Instructions to follow - Print every line below exactly as written, but leave the pictures behind.

Records for this exercise -
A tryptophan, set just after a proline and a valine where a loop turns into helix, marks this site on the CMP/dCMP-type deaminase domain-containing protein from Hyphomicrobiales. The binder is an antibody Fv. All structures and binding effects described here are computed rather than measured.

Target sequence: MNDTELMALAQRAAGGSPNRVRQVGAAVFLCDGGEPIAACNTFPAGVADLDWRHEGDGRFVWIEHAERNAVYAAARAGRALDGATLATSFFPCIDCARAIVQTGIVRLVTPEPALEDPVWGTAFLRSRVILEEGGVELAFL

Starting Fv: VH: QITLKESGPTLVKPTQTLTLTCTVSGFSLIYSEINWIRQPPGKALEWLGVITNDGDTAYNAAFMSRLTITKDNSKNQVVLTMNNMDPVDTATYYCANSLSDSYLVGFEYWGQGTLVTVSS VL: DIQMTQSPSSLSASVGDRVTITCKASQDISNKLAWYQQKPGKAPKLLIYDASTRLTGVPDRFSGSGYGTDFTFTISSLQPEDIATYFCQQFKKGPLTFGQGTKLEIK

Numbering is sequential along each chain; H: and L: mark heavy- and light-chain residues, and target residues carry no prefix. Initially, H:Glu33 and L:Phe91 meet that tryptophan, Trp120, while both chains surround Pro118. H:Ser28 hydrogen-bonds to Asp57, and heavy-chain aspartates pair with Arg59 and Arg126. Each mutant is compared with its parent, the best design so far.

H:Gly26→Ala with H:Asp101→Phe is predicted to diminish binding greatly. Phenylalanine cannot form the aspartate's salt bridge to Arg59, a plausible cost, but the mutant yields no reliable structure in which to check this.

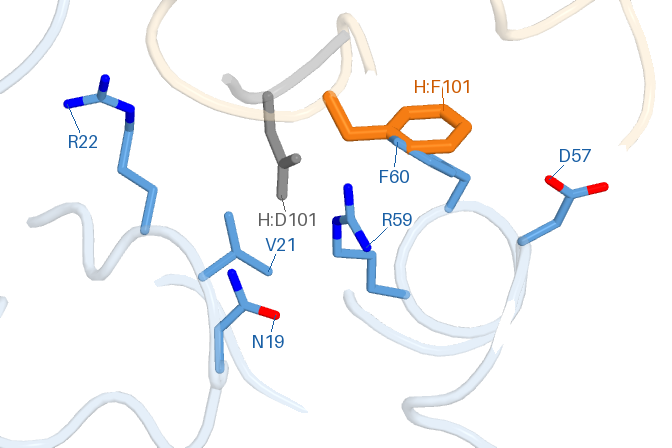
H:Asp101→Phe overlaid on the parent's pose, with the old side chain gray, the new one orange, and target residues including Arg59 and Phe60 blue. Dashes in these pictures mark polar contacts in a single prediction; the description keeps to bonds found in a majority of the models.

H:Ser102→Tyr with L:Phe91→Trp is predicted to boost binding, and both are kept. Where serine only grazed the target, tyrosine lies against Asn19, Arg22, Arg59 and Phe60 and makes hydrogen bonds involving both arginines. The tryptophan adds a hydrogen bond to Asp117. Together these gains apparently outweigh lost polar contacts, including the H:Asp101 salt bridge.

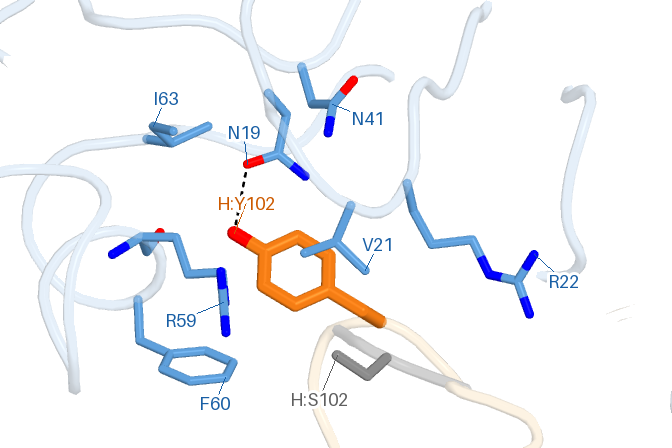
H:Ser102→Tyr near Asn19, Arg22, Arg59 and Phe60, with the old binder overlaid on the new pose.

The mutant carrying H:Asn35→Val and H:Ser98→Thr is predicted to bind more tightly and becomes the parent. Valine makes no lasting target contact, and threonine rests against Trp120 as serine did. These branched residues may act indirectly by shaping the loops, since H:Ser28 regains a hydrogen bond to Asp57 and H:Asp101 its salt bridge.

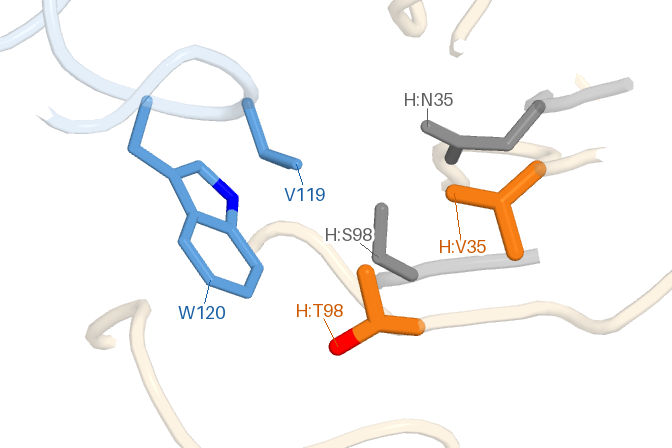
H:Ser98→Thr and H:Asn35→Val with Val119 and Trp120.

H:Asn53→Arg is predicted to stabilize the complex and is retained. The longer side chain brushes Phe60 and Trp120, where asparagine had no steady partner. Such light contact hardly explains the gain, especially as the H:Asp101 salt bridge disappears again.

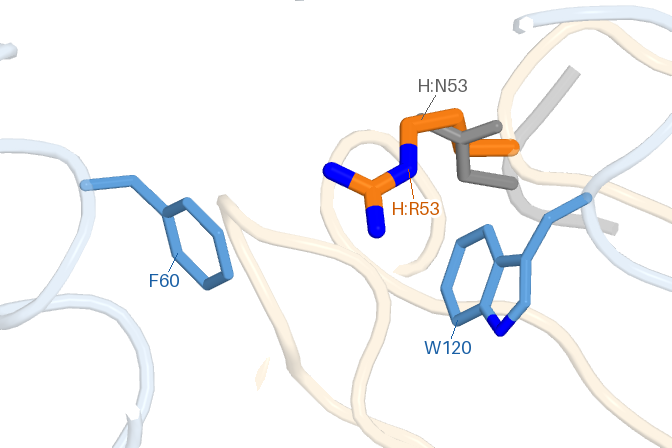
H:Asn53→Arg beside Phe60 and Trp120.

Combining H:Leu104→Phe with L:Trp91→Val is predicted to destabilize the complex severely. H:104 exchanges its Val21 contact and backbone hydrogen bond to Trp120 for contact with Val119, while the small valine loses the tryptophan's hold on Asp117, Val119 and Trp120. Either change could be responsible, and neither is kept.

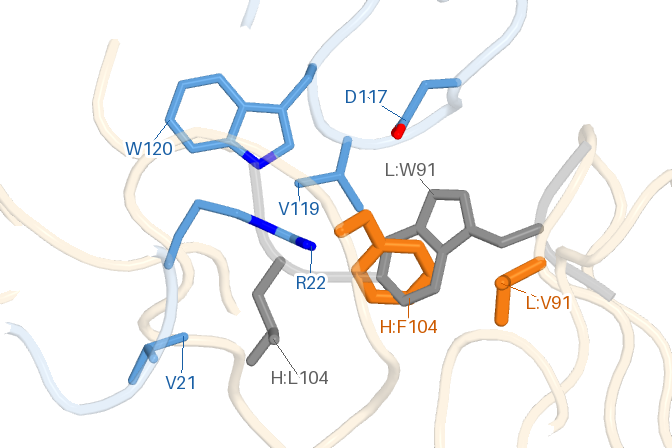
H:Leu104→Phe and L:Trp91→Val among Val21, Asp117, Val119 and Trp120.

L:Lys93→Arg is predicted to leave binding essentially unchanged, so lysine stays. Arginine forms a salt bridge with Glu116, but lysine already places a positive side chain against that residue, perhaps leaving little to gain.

Output of the exercise -
A tryptophan, set just after a proline and a valine where a loop turns into helix, marks this site on the CMP/dCMP-type deaminase domain-containing protein from Hyphomicrobiales. The binder is an antibody Fv. All structures and binding effects described here are computed rather than measured.

Target sequence: MNDTELMALAQRAAGGSPNRVRQVGAAVFLCDGGEPIAACNTFPAGVADLDWRHEGDGRFVWIEHAERNAVYAAARAGRALDGATLATSFFPCIDCARAIVQTGIVRLVTPEPALEDPVWGTAFLRSRVILEEGGVELAFL

Starting Fv: VH: QITLKESGPTLVKPTQTLTLTCTVSGFSLIYSEINWIRQPPGKALEWLGVITNDGDTAYNAAFMSRLTITKDNSKNQVVLTMNNMDPVDTATYYCANSLSDSYLVGFEYWGQGTLVTVSS VL: DIQMTQSPSSLSASVGDRVTITCKASQDISNKLAWYQQKPGKAPKLLIYDASTRLTGVPDRFSGSGYGTDFTFTISSLQPEDIATYFCQQFKKGPLTFGQGTKLEIK

Numbering is sequential along each chain; H: and L: mark heavy- and light-chain residues, and target residues carry no prefix. Initially, H:Glu33 and L:Phe91 meet that tryptophan, Trp120, while both chains surround Pro118. H:Ser28 hydrogen-bonds to Asp57, and heavy-chain aspartates pair with Arg59 and Arg126. Each mutant is compared with its parent, the best design so far.

H:Gly26→Ala with H:Asp101→Phe is predicted to diminish binding greatly. Phenylalanine cannot form the aspartate's salt bridge to Arg59, a plausible cost, but the mutant yields no reliable structure in which to check this.

H:Asp101→Phe overlaid on the parent's pose, with the old side chain gray, the new one orange, and target residues including Arg59 and Phe60 blue. Dashes in these pictures mark polar contacts in a single prediction; the description keeps to bonds found in a majority of the models.

H:Ser102→Tyr with L:Phe91→Trp is predicted to boost binding, and both are kept. Where serine only grazed the target, tyrosine lies against Asn19, Arg22, Arg59 and Phe60 and makes hydrogen bonds involving both arginines. The tryptophan adds a hydrogen bond to Asp117. Together these gains apparently outweigh lost polar contacts, including the H:Asp101 salt bridge.

H:Ser102→Tyr near Asn19, Arg22, Arg59 and Phe60, with the old binder overlaid on the new pose.

The mutant carrying H:Asn35→Val and H:Ser98→Thr is predicted to bind more tightly and becomes the parent. Valine makes no lasting target contact, and threonine rests against Trp120 as serine did. These branched residues may act indirectly by shaping the loops, since H:Ser28 regains a hydrogen bond to Asp57 and H:Asp101 its salt bridge.

H:Ser98→Thr and H:Asn35→Val with Val119 and Trp120.

H:Asn53→Arg is predicted to stabilize the complex and is retained. The longer side chain brushes Phe60 and Trp120, where asparagine had no steady partner. Such light contact hardly explains the gain, especially as the H:Asp101 salt bridge disappears again.

H:Asn53→Arg beside Phe60 and Trp120.

Combining H:Leu104→Phe with L:Trp91→Val is predicted to destabilize the complex severely. H:104 exchanges its Val21 contact and backbone hydrogen bond to Trp120 for contact with Val119, while the small valine loses the tryptophan's hold on Asp117, Val119 and Trp120. Either change could be responsible, and neither is kept.

H:Leu104→Phe and L:Trp91→Val among Val21, Asp117, Val119 and Trp120.

L:Lys93→Arg is predicted to leave binding essentially unchanged, so lysine stays. Arginine forms a salt bridge with Glu116, but lysine already places a positive side chain against that residue, perhaps leaving little to gain.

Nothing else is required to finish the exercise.